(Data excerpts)
----

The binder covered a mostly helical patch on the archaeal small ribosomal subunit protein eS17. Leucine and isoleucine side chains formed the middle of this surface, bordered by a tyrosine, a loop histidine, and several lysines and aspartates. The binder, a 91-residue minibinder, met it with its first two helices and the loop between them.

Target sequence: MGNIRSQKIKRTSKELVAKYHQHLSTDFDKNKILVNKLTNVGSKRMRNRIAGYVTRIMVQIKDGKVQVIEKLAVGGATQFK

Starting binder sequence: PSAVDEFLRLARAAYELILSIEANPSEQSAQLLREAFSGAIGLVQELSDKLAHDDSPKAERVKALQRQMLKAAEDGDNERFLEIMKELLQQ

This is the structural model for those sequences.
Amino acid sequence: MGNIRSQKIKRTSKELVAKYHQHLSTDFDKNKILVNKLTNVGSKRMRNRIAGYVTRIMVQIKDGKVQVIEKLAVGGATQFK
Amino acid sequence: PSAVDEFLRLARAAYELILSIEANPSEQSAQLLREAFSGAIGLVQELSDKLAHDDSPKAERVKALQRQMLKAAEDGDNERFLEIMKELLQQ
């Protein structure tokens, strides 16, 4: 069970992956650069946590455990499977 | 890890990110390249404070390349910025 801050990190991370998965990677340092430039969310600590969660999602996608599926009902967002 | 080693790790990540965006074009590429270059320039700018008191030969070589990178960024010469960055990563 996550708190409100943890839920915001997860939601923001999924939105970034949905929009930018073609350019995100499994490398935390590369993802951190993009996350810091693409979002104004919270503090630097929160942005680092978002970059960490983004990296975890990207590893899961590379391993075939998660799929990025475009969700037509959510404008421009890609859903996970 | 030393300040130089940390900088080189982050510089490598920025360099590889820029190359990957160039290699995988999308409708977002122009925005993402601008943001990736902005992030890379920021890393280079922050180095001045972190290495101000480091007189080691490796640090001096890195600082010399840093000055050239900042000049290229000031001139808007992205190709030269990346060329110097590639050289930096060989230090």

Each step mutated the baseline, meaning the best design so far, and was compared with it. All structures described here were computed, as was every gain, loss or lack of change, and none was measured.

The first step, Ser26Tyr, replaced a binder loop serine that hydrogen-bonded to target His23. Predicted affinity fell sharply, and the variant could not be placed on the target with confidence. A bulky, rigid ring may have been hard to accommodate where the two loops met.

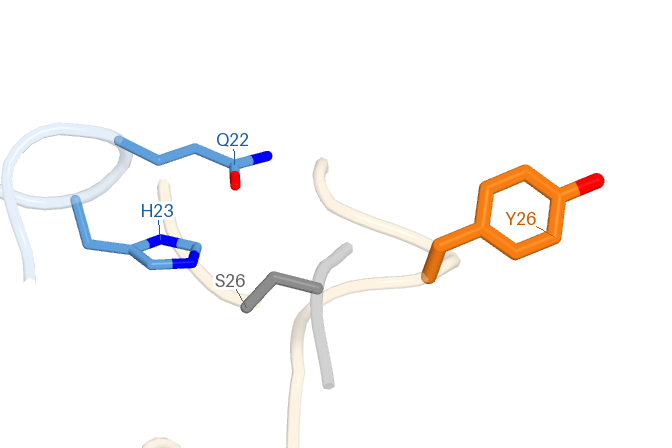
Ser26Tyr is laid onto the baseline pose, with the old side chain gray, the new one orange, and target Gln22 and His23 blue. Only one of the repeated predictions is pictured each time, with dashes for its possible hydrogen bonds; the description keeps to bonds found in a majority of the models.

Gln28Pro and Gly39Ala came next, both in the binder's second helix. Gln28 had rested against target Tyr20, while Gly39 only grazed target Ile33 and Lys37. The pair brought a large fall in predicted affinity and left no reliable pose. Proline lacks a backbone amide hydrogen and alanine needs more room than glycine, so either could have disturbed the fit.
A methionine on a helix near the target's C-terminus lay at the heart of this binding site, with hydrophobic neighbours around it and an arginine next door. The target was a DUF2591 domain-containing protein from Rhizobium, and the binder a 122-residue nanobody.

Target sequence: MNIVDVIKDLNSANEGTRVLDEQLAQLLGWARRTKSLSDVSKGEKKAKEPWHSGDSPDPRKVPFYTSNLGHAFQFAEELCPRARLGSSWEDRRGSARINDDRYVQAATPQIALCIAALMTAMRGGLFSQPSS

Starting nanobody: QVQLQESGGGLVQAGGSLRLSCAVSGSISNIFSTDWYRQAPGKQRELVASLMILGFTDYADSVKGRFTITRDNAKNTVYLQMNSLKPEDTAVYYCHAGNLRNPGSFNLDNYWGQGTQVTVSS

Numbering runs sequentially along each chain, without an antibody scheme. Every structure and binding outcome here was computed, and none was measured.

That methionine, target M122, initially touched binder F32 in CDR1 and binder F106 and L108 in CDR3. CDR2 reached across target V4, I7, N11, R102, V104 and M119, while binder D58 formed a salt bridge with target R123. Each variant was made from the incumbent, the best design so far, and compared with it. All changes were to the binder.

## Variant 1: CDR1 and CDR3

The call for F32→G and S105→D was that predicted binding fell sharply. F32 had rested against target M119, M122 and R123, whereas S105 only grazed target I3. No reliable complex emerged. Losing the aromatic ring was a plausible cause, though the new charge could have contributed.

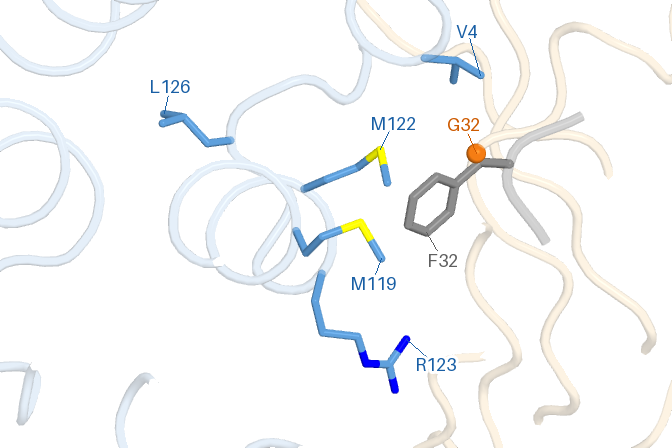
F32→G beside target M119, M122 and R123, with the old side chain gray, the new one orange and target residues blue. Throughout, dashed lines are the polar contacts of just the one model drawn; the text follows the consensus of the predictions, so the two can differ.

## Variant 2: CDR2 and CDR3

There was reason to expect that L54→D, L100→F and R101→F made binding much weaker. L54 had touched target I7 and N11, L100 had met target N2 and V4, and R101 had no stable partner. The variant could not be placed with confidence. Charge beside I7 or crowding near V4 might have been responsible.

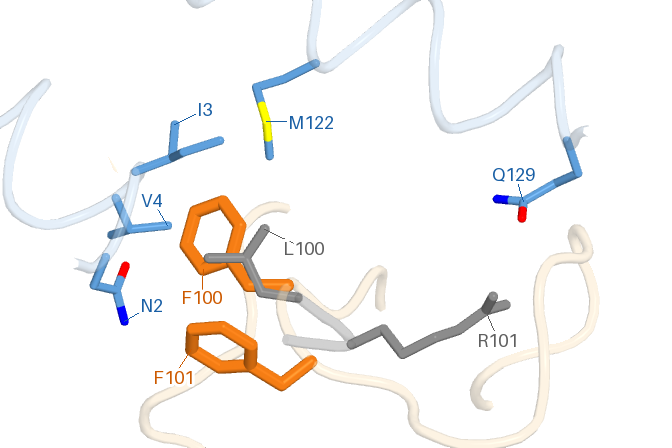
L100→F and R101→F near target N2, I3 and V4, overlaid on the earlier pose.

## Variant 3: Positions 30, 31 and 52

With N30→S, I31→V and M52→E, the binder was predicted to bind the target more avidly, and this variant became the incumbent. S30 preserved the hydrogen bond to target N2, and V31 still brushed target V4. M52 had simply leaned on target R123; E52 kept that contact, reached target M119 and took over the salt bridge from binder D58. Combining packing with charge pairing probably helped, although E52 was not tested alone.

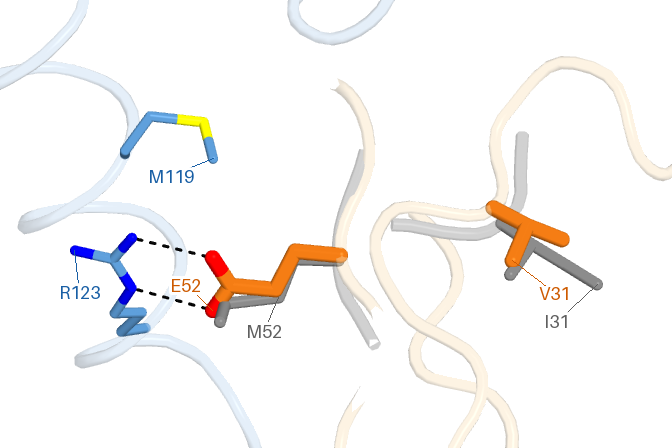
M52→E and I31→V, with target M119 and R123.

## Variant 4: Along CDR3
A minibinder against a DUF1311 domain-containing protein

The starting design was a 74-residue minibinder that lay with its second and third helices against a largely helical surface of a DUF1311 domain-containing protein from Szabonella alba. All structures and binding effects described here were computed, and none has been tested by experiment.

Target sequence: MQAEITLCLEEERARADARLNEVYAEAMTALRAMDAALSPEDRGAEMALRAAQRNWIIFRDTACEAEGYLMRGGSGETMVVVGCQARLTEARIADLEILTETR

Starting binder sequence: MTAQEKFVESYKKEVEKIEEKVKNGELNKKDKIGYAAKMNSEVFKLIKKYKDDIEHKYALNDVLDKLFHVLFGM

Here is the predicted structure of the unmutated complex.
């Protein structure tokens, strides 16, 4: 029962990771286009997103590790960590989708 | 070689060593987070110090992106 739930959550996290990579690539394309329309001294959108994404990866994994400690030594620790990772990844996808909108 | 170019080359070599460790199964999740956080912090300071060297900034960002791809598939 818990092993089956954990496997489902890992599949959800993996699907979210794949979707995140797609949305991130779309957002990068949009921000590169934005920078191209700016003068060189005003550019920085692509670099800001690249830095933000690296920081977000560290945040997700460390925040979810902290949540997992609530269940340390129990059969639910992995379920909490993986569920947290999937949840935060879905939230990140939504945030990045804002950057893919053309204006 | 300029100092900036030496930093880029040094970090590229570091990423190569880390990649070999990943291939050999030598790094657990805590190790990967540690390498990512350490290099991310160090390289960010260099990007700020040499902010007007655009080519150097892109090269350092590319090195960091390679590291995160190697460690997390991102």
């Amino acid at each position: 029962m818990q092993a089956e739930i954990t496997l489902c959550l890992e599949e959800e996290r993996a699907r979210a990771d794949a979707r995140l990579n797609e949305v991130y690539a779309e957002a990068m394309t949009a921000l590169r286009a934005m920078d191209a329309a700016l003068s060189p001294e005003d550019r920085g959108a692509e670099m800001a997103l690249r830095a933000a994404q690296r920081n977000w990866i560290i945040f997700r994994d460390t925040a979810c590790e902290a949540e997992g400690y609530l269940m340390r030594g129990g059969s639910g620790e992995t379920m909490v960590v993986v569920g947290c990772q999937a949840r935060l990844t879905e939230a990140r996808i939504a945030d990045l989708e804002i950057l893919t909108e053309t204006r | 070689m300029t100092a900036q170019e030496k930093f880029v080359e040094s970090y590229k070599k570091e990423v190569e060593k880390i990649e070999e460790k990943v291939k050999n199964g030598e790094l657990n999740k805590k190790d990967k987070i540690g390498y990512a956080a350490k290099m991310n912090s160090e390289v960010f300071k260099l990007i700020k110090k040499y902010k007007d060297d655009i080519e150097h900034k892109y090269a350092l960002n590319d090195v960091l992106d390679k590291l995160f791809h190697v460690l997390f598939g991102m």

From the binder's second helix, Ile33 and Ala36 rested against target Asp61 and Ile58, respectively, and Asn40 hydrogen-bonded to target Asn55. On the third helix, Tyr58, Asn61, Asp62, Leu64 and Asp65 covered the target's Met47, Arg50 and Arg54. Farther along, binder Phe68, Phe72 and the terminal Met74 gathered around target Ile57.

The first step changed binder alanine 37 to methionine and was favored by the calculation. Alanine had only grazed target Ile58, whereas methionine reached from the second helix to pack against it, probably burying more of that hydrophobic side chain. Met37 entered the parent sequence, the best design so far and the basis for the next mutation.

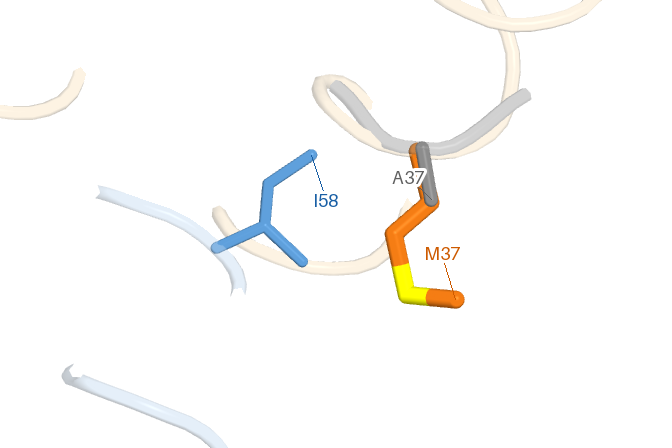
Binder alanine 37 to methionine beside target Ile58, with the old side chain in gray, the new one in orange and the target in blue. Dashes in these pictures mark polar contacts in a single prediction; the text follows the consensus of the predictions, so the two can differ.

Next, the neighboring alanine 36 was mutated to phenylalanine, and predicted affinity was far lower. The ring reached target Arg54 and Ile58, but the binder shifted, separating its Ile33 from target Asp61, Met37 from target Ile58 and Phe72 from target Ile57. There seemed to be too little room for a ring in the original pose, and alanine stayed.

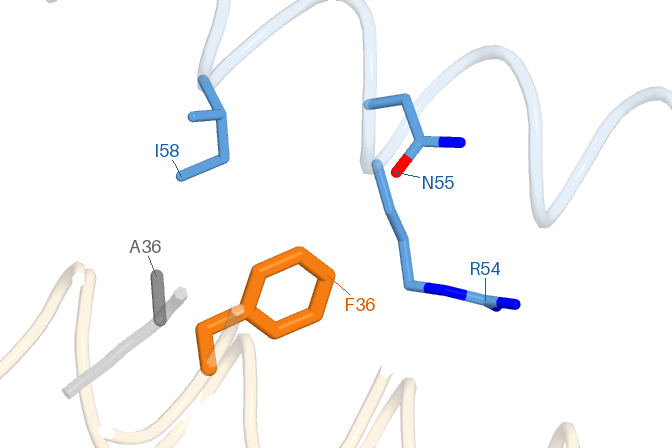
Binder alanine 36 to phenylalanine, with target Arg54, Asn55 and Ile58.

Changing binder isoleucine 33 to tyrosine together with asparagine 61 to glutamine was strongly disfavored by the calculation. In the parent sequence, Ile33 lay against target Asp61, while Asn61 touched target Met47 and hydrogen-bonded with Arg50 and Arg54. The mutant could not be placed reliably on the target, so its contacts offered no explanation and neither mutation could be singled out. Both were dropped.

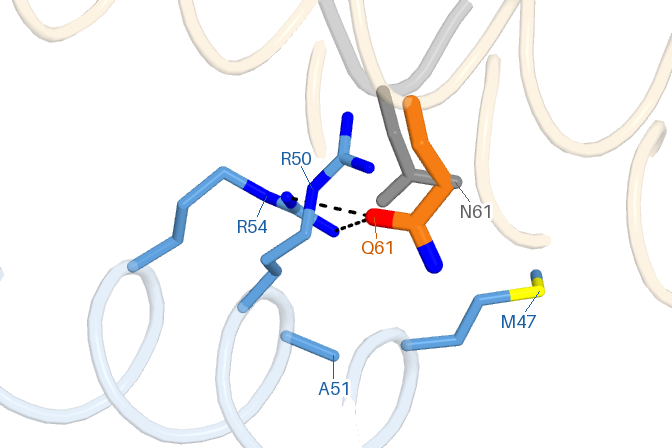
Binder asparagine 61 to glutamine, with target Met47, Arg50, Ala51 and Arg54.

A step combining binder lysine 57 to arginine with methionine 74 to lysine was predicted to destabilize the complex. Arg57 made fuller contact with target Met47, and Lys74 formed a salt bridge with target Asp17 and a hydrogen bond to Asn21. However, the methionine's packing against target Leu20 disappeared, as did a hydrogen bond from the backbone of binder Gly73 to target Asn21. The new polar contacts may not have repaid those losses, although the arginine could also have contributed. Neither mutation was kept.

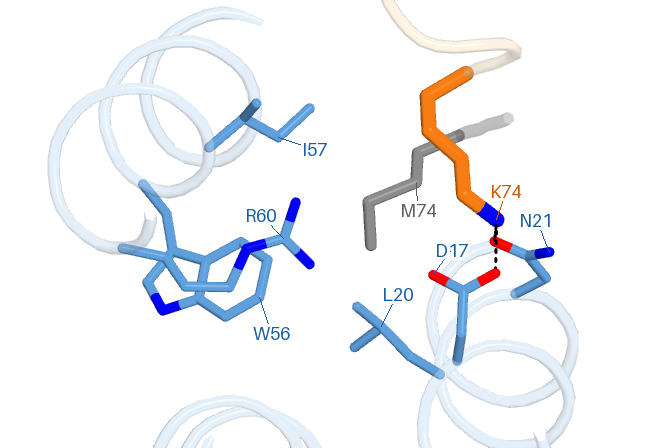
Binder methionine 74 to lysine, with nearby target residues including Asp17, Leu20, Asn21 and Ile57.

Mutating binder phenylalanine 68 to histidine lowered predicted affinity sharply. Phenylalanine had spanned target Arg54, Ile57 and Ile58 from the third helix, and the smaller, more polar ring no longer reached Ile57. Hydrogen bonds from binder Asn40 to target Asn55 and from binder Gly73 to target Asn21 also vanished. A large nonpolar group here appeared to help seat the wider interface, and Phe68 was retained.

----

Exercise instructions:
Output the lines of the records above exactly as they appear, from the line containing "That methionine, target" through the line containing "## Variant 1: CDR1 and CDR3".

Answer area:
That methionine, target M122, initially touched binder F32 in CDR1 and binder F106 and L108 in CDR3. CDR2 reached across target V4, I7, N11, R102, V104 and M119, while binder D58 formed a salt bridge with target R123. Each variant was made from the incumbent, the best design so far, and compared with it. All changes were to the binder.

## Variant 1: CDR1 and CDR3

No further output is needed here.